### Data shown
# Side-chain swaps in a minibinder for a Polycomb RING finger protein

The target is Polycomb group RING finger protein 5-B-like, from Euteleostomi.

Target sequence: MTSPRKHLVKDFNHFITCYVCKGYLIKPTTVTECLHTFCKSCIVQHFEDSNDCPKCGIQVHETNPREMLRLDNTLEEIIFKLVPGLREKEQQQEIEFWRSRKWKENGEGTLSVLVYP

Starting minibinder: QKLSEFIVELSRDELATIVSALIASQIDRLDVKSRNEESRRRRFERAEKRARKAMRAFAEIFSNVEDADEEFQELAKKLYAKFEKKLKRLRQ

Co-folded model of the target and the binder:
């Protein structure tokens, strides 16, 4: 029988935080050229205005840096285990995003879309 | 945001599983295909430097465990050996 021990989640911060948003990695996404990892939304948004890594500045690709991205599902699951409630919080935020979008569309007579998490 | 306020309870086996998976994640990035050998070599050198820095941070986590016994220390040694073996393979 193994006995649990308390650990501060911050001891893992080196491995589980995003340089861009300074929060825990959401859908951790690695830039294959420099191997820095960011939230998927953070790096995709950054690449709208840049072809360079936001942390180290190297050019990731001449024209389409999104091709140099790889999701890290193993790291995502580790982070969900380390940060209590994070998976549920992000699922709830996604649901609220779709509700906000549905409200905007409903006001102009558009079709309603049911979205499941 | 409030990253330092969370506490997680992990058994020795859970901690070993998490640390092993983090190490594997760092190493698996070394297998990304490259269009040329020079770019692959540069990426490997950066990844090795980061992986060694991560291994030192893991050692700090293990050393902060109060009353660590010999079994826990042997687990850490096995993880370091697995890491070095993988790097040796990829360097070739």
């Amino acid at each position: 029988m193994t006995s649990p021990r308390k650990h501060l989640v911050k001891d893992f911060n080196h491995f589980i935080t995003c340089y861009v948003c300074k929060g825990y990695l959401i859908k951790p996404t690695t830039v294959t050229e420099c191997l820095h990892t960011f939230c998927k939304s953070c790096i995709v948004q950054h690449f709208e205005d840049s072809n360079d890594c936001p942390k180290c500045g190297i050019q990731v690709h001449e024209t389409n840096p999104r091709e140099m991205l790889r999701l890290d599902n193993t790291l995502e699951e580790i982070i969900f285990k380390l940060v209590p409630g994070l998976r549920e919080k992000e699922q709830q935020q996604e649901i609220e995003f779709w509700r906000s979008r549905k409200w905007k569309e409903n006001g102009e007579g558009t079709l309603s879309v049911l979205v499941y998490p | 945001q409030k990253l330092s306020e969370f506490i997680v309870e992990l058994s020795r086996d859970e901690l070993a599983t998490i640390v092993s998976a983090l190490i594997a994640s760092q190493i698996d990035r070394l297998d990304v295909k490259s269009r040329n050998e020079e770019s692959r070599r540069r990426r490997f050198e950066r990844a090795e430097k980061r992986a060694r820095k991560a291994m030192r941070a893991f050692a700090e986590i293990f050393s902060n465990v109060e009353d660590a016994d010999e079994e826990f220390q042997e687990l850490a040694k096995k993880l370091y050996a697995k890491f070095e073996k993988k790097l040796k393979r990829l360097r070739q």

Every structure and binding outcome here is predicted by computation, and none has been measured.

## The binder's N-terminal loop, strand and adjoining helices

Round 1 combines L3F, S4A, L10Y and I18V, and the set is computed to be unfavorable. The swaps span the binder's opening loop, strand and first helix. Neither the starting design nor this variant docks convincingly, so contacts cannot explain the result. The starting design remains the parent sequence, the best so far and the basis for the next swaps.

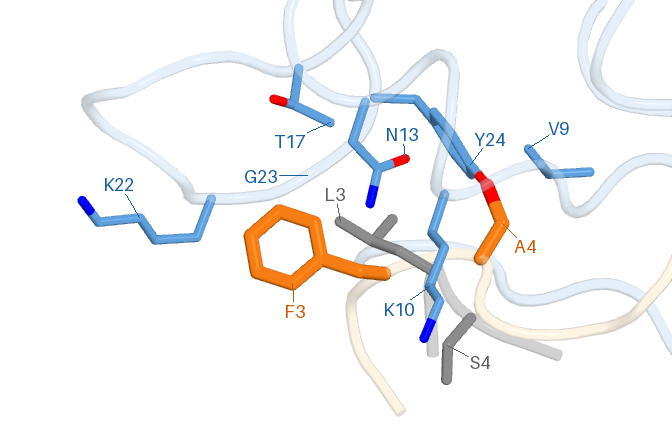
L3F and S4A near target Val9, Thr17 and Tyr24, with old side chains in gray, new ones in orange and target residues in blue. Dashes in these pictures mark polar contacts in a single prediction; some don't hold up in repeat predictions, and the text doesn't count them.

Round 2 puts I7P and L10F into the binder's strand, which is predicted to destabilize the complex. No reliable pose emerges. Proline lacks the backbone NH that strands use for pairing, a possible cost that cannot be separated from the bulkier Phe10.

### Exercise aim
Each line from the one with "L3F and S4A" through the end of the entries above must be set down exactly, both end lines included, and no other line may appear.

### Problem solution
L3F and S4A near target Val9, Thr17 and Tyr24, with old side chains in gray, new ones in orange and target residues in blue. Dashes in these pictures mark polar contacts in a single prediction; some don't hold up in repeat predictions, and the text doesn't count them.

Round 2 puts I7P and L10F into the binder's strand, which is predicted to destabilize the complex. No reliable pose emerges. Proline lacks the backbone NH that strands use for pairing, a possible cost that cannot be separated from the bulkier Phe10.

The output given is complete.